或许,她这种人就是书上说的,一辈子只能爱一次的那种人,说实话,她对爱情真的不抱任何希望了。真的到了不得不嫁的年龄,就找个差不多的人,平平淡淡过一生吧。
“唉……你还是没走出来。好好,忘记一个人就这么难吗?”梁洛心情也跟着沉重起来,安好跟齐楚舸的爱情,从始至终一点一滴她都是看在眼里的,男才女貌,那么好的两个人,她一度以为,他们真的可以天长地久的。哪想,变数来的太快,临近毕业,说分手就分手,一个留校一个出国,咫尺天涯。
“我没刻意去忘,是什么样就什么样吧。”安好如实相告,最单纯青涩的爱情,哪里是忘得了的,只能让它沉淀下去,不去想不去碰,就不会难过不会痛。
“要不,你去找齐楚舸吧。好好,怕你难受我没有告诉你,前几天,我在步行街的地下铁,看到他了。”读书的时候,大家手头都不太宽欲,相约逛街就是压马路,看得多买的少,地下铁是家饮品店,逛累了她们就会在那里歇歇脚。安好爱吃那里的红豆冰沙,她爱喝那里的香芋奶茶,聂冰偶尔也跟她们一起,她不点别的就点有本小资的拿铁。再后来,齐楚舸加了进来,他只点柠檬水,别的什么也不要却会记得帮她们买单。
“他,怎么样?”安好想了想,下了决心一般开口问。
“一杯柠檬水,一碗红豆冰沙,他就呆呆的坐在店里,走神。”梁洛心底一酸,任谁都知道他想什么想的走神。

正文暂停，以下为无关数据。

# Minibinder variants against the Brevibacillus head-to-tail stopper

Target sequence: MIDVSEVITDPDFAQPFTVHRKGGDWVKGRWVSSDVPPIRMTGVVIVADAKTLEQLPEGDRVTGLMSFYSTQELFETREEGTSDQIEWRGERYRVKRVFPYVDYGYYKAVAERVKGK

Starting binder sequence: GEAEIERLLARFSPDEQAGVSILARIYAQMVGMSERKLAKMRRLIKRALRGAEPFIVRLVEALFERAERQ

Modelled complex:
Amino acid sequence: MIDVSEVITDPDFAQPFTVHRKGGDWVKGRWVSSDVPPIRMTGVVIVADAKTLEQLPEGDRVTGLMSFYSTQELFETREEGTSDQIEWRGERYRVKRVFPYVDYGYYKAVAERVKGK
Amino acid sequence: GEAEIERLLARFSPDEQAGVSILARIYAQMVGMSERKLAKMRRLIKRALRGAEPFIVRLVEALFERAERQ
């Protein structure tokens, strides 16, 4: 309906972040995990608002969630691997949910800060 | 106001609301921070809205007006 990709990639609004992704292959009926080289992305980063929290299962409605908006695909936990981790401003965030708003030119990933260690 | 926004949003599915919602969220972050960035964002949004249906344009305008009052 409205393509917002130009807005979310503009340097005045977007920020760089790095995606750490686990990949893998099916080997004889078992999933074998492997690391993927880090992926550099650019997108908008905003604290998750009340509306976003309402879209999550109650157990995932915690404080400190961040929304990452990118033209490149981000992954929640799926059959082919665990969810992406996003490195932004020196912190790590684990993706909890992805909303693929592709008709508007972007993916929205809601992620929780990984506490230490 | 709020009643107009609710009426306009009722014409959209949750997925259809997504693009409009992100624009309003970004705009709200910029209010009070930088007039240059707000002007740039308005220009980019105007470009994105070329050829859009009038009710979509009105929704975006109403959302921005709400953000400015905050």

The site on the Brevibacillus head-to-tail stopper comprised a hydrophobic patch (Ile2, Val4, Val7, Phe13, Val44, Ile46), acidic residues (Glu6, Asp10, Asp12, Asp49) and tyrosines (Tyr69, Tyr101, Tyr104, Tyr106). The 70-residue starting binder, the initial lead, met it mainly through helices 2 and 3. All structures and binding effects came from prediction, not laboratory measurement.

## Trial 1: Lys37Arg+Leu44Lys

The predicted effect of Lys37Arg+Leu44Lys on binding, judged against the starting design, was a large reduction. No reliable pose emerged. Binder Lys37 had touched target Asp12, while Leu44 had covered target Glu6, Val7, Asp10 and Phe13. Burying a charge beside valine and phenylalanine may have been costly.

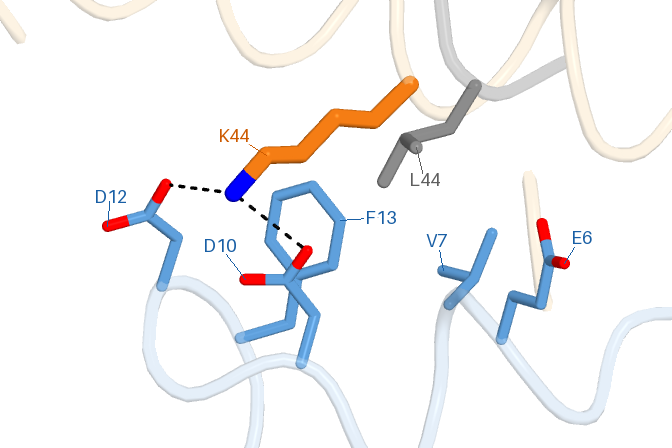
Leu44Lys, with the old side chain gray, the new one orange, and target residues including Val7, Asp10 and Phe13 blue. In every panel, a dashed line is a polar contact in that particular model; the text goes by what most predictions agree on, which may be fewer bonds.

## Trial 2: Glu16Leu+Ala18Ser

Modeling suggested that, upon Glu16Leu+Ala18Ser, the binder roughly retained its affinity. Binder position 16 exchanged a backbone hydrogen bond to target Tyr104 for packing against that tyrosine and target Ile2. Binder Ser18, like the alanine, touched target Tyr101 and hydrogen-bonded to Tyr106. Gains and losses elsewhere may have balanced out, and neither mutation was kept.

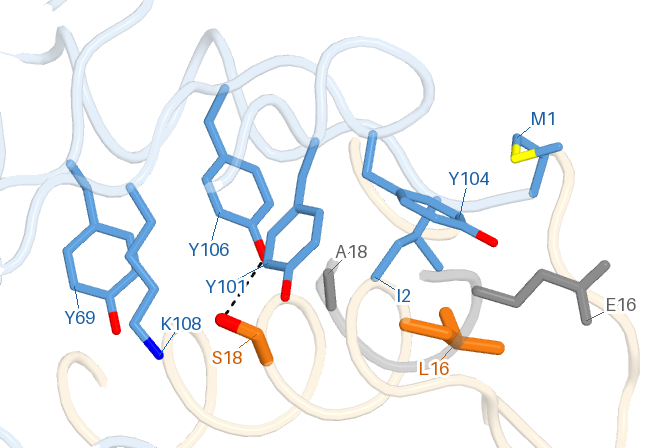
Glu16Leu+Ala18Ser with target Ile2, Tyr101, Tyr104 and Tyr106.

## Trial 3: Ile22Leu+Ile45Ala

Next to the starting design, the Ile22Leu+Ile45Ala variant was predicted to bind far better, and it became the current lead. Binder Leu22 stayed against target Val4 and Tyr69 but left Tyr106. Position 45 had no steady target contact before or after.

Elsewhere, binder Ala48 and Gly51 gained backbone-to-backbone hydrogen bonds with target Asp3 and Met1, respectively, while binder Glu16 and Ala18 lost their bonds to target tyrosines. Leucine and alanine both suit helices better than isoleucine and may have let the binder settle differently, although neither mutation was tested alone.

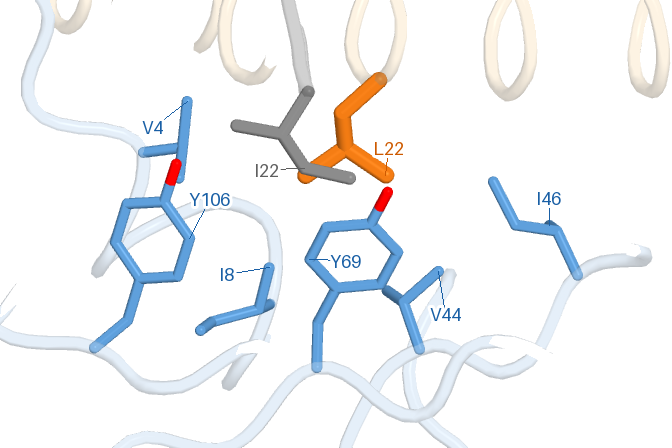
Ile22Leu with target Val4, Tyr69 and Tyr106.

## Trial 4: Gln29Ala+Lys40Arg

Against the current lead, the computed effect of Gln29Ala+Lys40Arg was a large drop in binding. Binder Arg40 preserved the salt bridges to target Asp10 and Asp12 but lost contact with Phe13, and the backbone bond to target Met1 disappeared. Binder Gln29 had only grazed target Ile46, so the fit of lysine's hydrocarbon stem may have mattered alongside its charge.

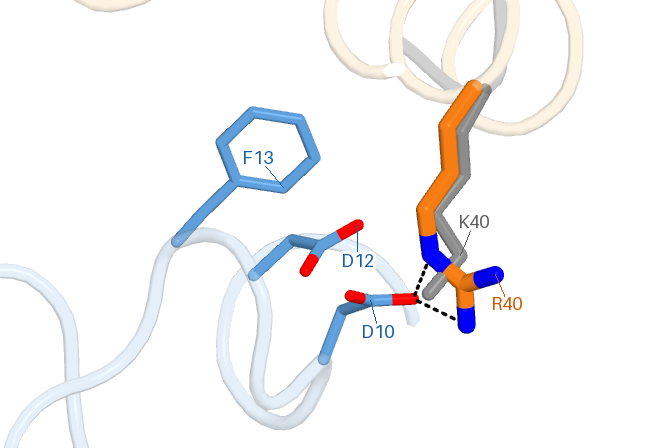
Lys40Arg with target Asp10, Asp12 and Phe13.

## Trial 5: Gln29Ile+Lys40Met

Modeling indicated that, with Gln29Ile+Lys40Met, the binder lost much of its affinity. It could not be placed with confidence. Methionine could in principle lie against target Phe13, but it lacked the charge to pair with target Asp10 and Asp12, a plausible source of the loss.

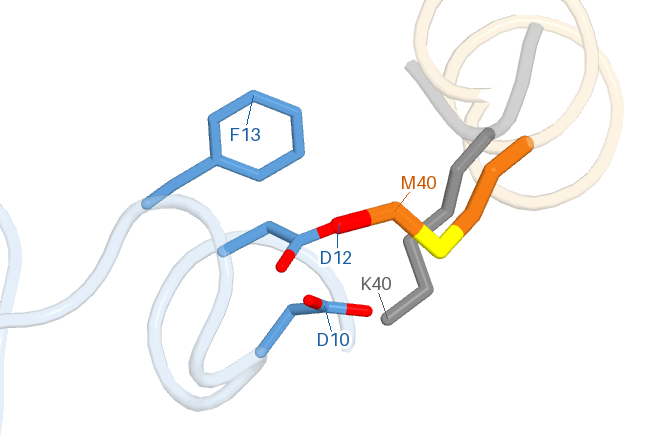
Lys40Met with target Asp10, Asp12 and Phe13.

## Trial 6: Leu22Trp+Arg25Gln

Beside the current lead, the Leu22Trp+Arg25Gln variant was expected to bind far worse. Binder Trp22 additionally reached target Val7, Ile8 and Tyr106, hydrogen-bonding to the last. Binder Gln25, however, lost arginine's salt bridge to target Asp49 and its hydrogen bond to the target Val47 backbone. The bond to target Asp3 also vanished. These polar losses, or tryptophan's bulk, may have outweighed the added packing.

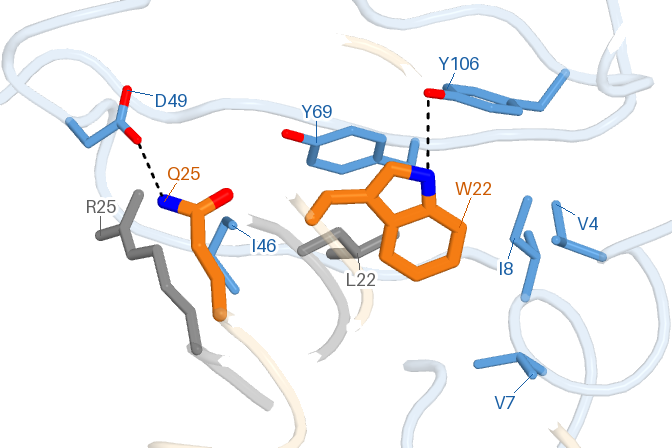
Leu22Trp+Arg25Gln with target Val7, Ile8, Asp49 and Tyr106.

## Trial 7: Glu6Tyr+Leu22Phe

“他的精神状况怎么样,听说他病了。”安好悠悠的叹了口气,早知今日,何必当初。为什么那时突然要出国,还要带上聂冰。国外的医疗水平那么好,为什么又舍近求远,跑回来呆着,聂冰怎么没有好好呆在他身边,反而让他一个人在外面游走。
“齐楚舸病了?”梁洛一惊,没看出来呀,只是脸色白了点,其它的都还好呀,“你是怎么知道的?”
“说来话长,短短的几天,我先是遇见聂冰,后又遇见齐楚舸同父异母的姐姐,楚妍。”安好苦笑一声,这个世界真是说到不大,说小不小。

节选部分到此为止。